The use of ak, bk, rk instead of old pak-1, pbk-1, prk-1, makes this step more optimal for next approximation
if f(prk)<eps
return k, pak,pbk, prk
end
relabel pak,pbk, prk to qak, qbk-, qrk-
endFor
Summarizing the foregoing algorithms, succinctly the iteration step in the algorithms are:
Hybrid1
[bak,bbk,brk]= Bisection(ak-1, bk-1, rk-1,f)
[pak,pbk,prk]=FalsePosition(ak-1,bk-1, rk-1,f)
The results of hybridization step are:
rk is better of brk prk,
[ak,bk] is common to [bak,bbk], [pak,pbk],
rk belongs to [ak,bk]
Hybrid 2
[tak,tbk,trk]=Trisection(ak-1,bk-1, rk-1,f)
[pak,pbk,prk]=FalsePosition(ak-1,bk-1, rk-1,f)
The outcomes of hybridization are:
rk is better of trk prk,
[ak,bk] is common to [tak,tbk], [pak,pbk],
rk belongs to [ak,bk]
Hybrid3
[tak,tbk,trk]=Trisection(ak-1,bk-1, rk-1,f)
[nak,nbk,nrk]=NewtonRaphson(ak-1,bk-1, rk-1,f)

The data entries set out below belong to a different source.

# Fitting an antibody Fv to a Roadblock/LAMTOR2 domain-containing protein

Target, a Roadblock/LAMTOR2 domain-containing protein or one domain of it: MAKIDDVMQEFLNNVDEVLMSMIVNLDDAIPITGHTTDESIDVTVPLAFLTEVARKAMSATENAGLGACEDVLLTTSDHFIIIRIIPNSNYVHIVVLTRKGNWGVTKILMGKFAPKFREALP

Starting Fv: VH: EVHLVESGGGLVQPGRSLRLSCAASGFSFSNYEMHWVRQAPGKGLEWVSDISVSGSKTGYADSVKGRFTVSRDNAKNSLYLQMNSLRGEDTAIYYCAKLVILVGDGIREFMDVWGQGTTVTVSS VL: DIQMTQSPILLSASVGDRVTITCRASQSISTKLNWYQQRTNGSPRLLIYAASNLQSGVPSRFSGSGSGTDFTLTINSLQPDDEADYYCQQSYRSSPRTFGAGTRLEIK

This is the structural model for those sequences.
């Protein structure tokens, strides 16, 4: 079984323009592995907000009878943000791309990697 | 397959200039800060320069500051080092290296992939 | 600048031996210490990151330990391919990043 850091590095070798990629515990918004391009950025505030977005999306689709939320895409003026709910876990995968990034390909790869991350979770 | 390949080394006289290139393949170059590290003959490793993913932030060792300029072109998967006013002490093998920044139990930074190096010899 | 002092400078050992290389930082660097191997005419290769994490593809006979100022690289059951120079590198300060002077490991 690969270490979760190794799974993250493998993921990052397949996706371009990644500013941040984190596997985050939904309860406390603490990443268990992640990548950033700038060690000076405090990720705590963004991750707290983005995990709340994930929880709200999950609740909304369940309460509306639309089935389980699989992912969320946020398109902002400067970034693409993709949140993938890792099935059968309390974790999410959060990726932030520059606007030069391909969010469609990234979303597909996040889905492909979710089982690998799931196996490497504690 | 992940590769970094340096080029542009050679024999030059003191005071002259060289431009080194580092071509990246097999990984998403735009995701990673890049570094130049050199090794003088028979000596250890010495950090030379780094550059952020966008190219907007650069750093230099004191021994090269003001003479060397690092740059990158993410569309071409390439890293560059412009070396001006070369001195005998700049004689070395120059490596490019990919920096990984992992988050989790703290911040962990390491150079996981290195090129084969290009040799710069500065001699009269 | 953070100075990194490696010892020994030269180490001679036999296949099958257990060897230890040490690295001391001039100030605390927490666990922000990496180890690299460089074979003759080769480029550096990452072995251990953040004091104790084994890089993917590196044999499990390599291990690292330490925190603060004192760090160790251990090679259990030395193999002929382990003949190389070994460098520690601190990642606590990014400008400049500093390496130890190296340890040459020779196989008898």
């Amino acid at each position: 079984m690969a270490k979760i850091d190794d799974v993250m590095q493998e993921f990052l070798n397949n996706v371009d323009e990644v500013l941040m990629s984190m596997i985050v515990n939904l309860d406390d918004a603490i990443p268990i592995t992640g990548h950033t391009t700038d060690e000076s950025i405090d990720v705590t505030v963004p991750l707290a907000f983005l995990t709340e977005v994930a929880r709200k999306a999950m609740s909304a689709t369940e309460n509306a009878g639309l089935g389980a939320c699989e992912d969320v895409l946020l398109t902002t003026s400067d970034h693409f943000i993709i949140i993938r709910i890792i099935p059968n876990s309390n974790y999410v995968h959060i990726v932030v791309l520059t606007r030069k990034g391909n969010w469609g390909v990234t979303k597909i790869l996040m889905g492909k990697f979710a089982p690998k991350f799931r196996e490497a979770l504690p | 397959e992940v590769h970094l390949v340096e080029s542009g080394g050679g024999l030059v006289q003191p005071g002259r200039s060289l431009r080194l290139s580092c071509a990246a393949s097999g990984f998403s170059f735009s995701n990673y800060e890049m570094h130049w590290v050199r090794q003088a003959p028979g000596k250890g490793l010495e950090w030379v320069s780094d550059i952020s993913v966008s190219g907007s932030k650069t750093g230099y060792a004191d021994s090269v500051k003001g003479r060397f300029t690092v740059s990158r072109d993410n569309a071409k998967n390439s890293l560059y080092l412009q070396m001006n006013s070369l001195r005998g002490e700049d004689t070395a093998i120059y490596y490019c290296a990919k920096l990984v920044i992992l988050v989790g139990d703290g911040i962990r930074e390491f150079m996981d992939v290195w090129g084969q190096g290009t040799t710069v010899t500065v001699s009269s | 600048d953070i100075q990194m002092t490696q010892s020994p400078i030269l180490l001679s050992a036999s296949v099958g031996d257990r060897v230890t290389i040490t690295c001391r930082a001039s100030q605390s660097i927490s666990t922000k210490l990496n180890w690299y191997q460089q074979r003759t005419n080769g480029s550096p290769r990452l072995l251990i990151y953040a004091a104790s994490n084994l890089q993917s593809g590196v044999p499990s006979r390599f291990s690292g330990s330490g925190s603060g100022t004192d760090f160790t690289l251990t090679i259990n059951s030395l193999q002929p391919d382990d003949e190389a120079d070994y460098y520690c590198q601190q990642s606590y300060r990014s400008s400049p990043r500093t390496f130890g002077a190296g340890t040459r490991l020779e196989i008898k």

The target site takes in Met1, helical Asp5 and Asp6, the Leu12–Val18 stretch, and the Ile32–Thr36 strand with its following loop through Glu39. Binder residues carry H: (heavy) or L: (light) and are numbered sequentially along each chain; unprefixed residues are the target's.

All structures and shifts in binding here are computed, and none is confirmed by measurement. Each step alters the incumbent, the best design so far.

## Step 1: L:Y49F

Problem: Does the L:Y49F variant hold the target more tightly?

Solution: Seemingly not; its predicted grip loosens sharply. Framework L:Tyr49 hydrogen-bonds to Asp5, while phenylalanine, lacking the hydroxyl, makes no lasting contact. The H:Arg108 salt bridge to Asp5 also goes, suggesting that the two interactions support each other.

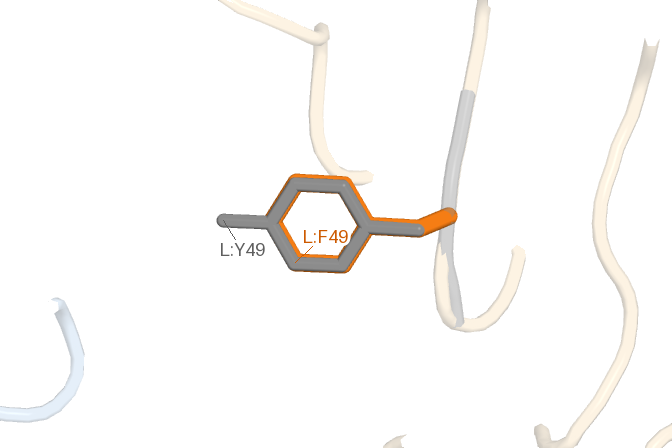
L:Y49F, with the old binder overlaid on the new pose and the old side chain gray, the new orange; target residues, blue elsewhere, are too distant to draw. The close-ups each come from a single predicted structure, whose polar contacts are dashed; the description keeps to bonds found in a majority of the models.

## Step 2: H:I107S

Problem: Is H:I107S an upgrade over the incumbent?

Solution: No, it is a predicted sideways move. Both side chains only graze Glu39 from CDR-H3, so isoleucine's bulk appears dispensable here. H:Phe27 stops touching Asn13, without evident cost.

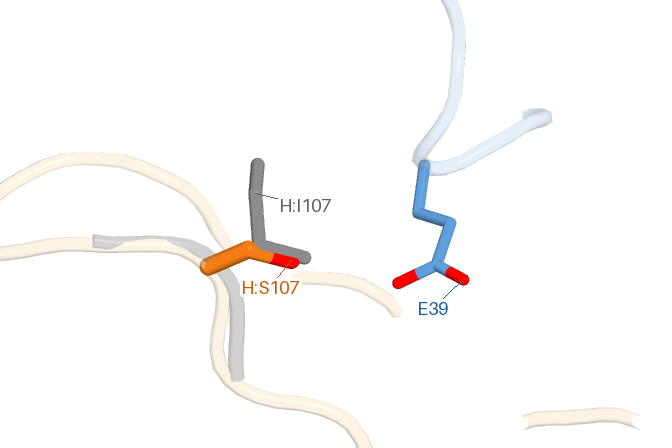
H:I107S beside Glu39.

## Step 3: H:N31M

The upshot of hybridization is:
rk as better of trk nrk,
[ak,bk] is common from [bak,bbk], [pak,pbk] and nrk by analyzing { f(bak), f(bbk), f(nak),f(nbk), f(nrk})}then finding from {{ bak,bbk,pak,pbk, nrk}}.
rk belongs to [ak,bk]
Hybrid4
[a,b,r]=BTsection(ak-1,bk-1, rk-1,f)
[pak,pbk,prk]=FalsePosition(a,b,r,f)
The conclusion of hybridization is: there is no need to do any work calculation: [ak,bk] is the same interval [pak,pbk] containing rk is the same as prk, the desired root. This algorithm is optimal in the number of iterations and the accuracy in approximate root.